**WHAT YOU SHOULD DO**
Find the line with "L69K near target Asp39, Leu40 and Ala41.". Repeat it and each line after it, exactly, down to the end of the records below.

(Data records)
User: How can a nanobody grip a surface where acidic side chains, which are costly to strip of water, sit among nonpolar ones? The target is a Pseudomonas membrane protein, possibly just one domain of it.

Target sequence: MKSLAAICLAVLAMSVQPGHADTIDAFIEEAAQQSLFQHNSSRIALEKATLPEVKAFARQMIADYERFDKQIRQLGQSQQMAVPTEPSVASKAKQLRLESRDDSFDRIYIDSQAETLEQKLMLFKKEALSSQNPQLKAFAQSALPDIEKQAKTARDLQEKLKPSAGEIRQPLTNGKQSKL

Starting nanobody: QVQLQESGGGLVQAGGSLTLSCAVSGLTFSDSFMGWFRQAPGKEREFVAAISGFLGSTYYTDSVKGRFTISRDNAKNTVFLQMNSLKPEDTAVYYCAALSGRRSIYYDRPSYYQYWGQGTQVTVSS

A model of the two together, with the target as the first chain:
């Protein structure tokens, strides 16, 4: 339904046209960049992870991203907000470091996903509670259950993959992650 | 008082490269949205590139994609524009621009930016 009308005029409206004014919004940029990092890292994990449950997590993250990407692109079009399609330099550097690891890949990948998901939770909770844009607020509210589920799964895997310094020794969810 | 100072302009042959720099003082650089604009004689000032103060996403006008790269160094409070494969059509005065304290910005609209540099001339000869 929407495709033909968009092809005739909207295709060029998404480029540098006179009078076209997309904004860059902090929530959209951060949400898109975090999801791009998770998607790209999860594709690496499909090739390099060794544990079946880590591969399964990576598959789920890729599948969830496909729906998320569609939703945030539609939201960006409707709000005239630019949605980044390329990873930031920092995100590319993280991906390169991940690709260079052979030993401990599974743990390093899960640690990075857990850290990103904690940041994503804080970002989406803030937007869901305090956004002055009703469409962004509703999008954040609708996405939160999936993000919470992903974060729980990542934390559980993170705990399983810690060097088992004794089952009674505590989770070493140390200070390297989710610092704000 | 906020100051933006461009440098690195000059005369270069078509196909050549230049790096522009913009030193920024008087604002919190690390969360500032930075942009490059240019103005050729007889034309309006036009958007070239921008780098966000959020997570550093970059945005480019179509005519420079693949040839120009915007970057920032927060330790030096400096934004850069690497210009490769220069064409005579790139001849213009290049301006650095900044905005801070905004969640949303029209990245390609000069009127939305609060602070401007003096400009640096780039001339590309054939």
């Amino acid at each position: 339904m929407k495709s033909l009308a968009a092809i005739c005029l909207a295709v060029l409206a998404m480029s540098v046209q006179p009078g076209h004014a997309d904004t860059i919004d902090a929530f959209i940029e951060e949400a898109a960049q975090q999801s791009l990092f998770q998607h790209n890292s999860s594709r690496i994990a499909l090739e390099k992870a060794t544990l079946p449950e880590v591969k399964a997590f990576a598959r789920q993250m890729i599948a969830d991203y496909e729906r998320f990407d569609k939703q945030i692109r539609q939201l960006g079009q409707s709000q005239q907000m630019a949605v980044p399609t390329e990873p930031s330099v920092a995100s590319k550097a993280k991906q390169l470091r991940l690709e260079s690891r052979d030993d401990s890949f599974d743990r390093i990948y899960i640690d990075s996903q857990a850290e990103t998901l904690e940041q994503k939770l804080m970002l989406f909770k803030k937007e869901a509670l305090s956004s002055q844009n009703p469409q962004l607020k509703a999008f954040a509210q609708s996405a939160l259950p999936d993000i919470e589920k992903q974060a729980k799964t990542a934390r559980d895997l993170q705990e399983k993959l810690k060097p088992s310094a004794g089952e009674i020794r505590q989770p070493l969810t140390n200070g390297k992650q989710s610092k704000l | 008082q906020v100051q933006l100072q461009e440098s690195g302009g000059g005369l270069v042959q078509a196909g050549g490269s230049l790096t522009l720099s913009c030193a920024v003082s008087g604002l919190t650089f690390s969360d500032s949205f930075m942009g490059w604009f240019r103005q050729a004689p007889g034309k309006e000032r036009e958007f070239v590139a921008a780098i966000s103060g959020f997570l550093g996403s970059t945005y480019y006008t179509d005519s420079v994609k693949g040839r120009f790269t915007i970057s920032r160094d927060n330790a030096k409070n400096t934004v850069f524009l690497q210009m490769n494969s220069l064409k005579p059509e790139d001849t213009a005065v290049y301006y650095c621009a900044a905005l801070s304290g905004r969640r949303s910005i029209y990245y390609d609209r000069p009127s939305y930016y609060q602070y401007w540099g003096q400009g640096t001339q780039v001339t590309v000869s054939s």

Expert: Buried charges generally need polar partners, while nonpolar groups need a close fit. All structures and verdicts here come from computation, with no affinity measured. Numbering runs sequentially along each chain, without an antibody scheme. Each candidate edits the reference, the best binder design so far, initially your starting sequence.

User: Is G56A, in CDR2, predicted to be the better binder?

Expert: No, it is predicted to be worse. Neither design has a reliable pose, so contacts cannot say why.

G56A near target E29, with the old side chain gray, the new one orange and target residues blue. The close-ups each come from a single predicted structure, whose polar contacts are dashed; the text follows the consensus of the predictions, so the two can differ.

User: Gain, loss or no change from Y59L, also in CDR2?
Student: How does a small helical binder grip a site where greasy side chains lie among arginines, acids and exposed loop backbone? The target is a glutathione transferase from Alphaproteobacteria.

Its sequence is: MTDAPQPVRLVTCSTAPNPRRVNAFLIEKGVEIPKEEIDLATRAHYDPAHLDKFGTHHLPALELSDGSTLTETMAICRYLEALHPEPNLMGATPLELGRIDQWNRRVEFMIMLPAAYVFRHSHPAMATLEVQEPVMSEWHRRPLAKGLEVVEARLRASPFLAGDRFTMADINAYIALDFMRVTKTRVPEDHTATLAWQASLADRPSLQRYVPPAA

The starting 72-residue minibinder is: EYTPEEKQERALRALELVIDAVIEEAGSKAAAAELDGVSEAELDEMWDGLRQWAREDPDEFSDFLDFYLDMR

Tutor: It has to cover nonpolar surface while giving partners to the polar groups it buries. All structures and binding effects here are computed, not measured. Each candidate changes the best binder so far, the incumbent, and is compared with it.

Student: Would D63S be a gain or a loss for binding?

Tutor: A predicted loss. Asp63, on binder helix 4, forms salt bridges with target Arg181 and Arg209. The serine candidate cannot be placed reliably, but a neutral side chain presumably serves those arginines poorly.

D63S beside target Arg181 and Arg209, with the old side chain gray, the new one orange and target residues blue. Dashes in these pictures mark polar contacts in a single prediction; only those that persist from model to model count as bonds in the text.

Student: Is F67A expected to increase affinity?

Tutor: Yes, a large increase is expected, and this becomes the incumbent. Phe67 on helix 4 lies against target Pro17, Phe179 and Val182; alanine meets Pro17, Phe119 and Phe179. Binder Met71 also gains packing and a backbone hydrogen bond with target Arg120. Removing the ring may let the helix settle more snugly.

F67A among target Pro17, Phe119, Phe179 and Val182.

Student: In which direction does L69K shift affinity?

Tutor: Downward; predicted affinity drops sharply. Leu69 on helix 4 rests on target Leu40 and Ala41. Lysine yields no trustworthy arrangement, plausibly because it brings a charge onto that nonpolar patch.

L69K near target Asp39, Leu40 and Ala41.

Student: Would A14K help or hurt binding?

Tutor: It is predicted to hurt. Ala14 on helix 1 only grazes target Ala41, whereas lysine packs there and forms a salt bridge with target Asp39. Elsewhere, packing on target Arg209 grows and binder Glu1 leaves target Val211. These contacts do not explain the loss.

**YOUR SOLUTION**
L69K near target Asp39, Leu40 and Ala41.

Student: Would A14K help or hurt binding?

Tutor: It is predicted to hurt. Ala14 on helix 1 only grazes target Ala41, whereas lysine packs there and forms a salt bridge with target Asp39. Elsewhere, packing on target Arg209 grows and binder Glu1 leaves target Val211. These contacts do not explain the loss.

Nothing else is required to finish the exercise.